Chisel Edge: Width and Geometry

The chisel edge is the short straight edge at the very tip of the drill, connecting the two cutting lips across the web. Unlike the lips, the chisel edge is not a cutting edge — it scrapes and extrudes material rather than cutting it. It is the inefficient part of the drill, responsible for roughly 40-60% of the total thrust force required to advance the drill, while removing very little material by comparison.

The chisel edge width is determined by the web thickness. A thicker web produces a wider chisel edge and requires significantly more thrust force to penetrate. Thick-web drills (common in cobalt and high-performance grades) are more rigid and resistant to breakage but need either a pilot hole or web thinning to perform acceptably in hand-drill or low-thrust applications.

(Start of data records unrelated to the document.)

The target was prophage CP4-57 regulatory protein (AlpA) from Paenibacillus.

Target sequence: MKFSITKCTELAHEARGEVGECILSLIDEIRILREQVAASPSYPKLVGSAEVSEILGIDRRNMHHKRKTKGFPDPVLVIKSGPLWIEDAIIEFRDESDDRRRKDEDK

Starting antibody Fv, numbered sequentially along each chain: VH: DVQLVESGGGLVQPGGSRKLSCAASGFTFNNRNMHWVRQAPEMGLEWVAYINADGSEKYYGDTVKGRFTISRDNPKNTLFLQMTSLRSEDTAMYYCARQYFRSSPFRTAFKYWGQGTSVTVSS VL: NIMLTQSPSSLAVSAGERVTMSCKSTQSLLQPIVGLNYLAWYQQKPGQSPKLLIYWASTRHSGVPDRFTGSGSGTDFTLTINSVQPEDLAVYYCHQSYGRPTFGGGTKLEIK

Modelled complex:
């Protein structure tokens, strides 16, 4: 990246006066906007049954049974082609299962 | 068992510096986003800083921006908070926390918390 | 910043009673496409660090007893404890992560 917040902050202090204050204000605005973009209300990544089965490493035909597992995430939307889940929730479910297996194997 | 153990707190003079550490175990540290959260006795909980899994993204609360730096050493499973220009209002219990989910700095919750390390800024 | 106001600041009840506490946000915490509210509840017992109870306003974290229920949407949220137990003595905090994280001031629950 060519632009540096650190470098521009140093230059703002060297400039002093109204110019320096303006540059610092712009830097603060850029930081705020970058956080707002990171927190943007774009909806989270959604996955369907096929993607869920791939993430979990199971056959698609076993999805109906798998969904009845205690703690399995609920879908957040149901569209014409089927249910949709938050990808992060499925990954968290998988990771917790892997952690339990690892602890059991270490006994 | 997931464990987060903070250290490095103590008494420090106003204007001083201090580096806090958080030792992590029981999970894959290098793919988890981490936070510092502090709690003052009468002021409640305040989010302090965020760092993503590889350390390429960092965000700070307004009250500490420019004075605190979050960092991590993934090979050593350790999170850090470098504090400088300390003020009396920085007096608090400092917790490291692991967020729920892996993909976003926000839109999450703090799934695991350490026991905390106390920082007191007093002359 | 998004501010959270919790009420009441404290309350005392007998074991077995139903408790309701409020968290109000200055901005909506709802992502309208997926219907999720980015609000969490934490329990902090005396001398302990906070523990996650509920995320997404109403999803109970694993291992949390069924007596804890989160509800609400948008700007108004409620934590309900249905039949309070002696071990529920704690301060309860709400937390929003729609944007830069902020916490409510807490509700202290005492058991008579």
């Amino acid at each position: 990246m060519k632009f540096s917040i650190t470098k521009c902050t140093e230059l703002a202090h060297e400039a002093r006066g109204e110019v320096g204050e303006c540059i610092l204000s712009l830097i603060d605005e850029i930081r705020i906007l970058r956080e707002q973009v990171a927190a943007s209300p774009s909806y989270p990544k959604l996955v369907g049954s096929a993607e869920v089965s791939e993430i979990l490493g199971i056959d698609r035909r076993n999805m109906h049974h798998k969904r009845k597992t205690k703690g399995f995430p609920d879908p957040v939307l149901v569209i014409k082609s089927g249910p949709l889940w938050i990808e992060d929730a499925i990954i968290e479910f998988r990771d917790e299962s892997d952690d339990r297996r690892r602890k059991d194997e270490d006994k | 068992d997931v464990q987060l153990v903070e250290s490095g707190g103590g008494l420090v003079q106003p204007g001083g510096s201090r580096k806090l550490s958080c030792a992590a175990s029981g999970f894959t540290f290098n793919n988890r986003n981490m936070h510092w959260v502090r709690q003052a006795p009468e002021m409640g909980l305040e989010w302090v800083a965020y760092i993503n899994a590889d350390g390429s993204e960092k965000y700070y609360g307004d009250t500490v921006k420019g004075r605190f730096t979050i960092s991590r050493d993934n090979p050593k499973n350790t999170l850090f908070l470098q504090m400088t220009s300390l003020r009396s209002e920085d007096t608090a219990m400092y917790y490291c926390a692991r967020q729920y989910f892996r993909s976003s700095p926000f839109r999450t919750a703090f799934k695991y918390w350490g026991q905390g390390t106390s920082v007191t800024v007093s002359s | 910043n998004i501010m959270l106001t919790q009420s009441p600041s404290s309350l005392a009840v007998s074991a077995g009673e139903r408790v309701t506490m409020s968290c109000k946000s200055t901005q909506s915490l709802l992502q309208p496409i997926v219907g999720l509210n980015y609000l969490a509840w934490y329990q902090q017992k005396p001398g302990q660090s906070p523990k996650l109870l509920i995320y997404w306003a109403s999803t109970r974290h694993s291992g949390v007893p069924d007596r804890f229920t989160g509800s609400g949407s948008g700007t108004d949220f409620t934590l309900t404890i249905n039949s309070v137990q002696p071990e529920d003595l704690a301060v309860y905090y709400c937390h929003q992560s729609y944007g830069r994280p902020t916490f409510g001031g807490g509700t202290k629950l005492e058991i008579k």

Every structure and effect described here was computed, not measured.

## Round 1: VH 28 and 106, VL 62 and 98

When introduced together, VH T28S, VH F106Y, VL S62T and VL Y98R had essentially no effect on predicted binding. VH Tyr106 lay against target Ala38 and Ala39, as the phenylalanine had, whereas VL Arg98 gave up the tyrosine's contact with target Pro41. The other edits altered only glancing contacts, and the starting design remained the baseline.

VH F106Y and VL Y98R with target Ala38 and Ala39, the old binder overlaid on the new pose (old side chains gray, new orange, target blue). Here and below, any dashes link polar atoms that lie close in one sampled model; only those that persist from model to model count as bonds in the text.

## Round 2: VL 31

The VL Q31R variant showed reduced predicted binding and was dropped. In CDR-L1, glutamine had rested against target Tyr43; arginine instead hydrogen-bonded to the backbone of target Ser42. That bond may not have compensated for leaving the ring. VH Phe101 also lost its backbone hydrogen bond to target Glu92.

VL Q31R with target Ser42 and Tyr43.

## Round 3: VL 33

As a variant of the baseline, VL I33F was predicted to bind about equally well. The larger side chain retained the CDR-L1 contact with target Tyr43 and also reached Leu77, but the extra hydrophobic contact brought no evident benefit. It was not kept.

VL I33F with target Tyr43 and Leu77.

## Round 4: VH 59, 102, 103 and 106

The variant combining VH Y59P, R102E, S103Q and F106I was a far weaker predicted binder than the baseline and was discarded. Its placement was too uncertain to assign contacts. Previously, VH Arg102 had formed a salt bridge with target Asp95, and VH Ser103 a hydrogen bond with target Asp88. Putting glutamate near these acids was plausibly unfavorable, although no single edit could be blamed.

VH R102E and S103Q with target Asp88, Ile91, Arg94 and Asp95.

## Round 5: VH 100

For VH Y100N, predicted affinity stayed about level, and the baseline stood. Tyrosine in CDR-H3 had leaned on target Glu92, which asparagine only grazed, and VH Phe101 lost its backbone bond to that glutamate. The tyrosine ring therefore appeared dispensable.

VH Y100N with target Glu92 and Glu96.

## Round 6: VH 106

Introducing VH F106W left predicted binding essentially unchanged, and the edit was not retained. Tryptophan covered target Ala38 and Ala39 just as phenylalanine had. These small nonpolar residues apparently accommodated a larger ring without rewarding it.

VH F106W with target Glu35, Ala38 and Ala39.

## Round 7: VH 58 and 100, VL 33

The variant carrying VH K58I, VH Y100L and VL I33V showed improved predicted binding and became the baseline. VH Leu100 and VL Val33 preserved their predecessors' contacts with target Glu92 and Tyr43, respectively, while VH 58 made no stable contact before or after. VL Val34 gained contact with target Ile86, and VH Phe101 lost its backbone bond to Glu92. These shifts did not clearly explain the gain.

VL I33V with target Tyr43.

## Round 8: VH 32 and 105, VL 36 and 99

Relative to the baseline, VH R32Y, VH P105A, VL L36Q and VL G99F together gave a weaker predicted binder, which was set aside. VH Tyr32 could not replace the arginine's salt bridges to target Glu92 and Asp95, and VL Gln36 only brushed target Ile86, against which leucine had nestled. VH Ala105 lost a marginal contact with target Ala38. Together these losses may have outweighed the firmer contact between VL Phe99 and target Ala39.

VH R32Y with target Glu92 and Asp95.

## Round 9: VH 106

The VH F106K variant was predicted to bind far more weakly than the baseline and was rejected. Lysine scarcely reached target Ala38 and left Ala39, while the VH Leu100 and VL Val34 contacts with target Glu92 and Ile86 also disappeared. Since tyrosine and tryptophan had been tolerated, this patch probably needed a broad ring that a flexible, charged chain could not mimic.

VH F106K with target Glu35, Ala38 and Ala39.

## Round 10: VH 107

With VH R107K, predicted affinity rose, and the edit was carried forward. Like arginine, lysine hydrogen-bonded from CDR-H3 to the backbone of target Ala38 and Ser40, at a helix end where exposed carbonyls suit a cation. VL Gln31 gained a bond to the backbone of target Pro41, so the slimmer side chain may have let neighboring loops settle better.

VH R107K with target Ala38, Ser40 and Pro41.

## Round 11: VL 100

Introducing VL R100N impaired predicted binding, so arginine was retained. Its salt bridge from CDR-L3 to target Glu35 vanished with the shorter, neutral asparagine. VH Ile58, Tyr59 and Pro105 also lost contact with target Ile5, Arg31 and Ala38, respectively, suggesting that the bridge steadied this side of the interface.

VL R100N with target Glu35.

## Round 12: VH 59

Web thinning is the operation of grinding a secondary relief behind the chisel edge to reduce its width and convert more of its scraping action into actual cutting. A properly thinned web can reduce required thrust force by 30-40% and dramatically improve drill entry behavior, particularly in difficult materials.

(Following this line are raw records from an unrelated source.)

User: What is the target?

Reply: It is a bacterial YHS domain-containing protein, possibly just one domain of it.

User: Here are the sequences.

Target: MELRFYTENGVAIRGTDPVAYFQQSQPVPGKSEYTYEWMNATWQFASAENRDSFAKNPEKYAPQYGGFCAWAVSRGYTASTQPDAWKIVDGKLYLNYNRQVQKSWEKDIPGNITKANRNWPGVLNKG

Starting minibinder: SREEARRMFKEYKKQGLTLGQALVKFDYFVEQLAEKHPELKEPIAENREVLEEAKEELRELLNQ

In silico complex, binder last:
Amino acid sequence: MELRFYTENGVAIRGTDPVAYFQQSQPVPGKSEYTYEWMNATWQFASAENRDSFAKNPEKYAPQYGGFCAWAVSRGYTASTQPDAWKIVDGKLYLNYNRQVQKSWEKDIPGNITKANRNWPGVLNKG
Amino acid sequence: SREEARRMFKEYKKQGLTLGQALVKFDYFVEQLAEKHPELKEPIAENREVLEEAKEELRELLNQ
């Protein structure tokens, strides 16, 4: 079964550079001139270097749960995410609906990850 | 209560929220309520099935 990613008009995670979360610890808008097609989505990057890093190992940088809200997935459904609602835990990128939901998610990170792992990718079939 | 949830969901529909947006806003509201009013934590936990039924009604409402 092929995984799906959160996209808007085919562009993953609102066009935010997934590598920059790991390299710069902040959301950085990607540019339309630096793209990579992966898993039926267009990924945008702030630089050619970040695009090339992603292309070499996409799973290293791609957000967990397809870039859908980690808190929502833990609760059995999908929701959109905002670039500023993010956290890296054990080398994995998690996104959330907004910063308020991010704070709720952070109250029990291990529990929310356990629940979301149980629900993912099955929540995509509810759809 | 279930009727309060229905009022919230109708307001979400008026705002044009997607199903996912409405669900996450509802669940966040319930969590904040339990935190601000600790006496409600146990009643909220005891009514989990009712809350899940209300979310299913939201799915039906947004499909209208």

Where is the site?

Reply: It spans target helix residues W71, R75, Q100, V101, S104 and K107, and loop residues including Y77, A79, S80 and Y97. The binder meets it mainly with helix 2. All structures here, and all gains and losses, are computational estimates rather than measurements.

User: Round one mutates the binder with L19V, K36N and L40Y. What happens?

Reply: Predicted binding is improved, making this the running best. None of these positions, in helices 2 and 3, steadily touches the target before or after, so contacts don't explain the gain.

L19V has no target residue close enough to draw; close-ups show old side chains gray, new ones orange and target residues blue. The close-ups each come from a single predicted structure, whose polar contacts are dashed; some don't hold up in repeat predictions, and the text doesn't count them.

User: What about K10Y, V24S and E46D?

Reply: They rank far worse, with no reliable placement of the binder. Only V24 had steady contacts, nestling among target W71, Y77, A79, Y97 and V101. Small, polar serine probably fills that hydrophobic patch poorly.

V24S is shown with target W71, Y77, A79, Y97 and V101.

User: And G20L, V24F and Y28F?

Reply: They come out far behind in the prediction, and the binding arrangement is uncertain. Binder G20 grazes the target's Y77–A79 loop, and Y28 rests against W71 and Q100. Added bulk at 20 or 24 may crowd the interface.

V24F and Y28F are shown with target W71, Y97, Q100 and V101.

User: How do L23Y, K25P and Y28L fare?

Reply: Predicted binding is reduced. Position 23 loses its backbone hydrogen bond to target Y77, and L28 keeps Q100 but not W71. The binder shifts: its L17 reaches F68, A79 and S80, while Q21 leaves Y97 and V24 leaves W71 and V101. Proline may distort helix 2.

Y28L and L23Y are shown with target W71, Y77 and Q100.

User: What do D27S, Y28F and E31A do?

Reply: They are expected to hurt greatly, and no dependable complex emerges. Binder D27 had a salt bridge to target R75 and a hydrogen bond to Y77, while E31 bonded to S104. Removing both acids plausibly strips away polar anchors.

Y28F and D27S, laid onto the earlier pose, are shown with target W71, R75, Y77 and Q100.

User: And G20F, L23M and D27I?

Split point geometry takes this further — instead of a straight chisel edge, the web is ground to produce two additional cutting edges at the center. A split-point drill essentially self-pilots and requires minimal spotting. It also centers itself accurately without a center drill or spotting drill, which is a significant productivity advantage in production environments.

Symmetry: The Overlooked Variable

All three geometric parameters matter only if they are symmetrical between the two cutting lips. An asymmetric grind — where one lip is at a different angle or length than the other — causes the drill to cut a larger hole than its nominal diameter, deflect laterally, generate vibration, and wear unevenly. The oversize hole is often attributed to the wrong cause (runout, bad drill) when the actual problem is an asymmetric regrind.

When evaluating a resharpened drill, check that the lip lengths are equal and that the lip angles are symmetric. On a drill point comparator or under magnification, unequal lips are immediately obvious. In production, a simple check is to drill a test hole in aluminum and measure the actual diameter — a well-ground drill in a proper holder should produce a hole within 0.002" of nominal.

The reason professional resharpening on dedicated geometry-controlled equipment (like a WinsloMatic) consistently outperforms hand grinding is precisely this: achieving accurate, symmetric geometry on both lips simultaneously is extremely difficult by hand, and even small asymmetries have large effects on hole size and drill life.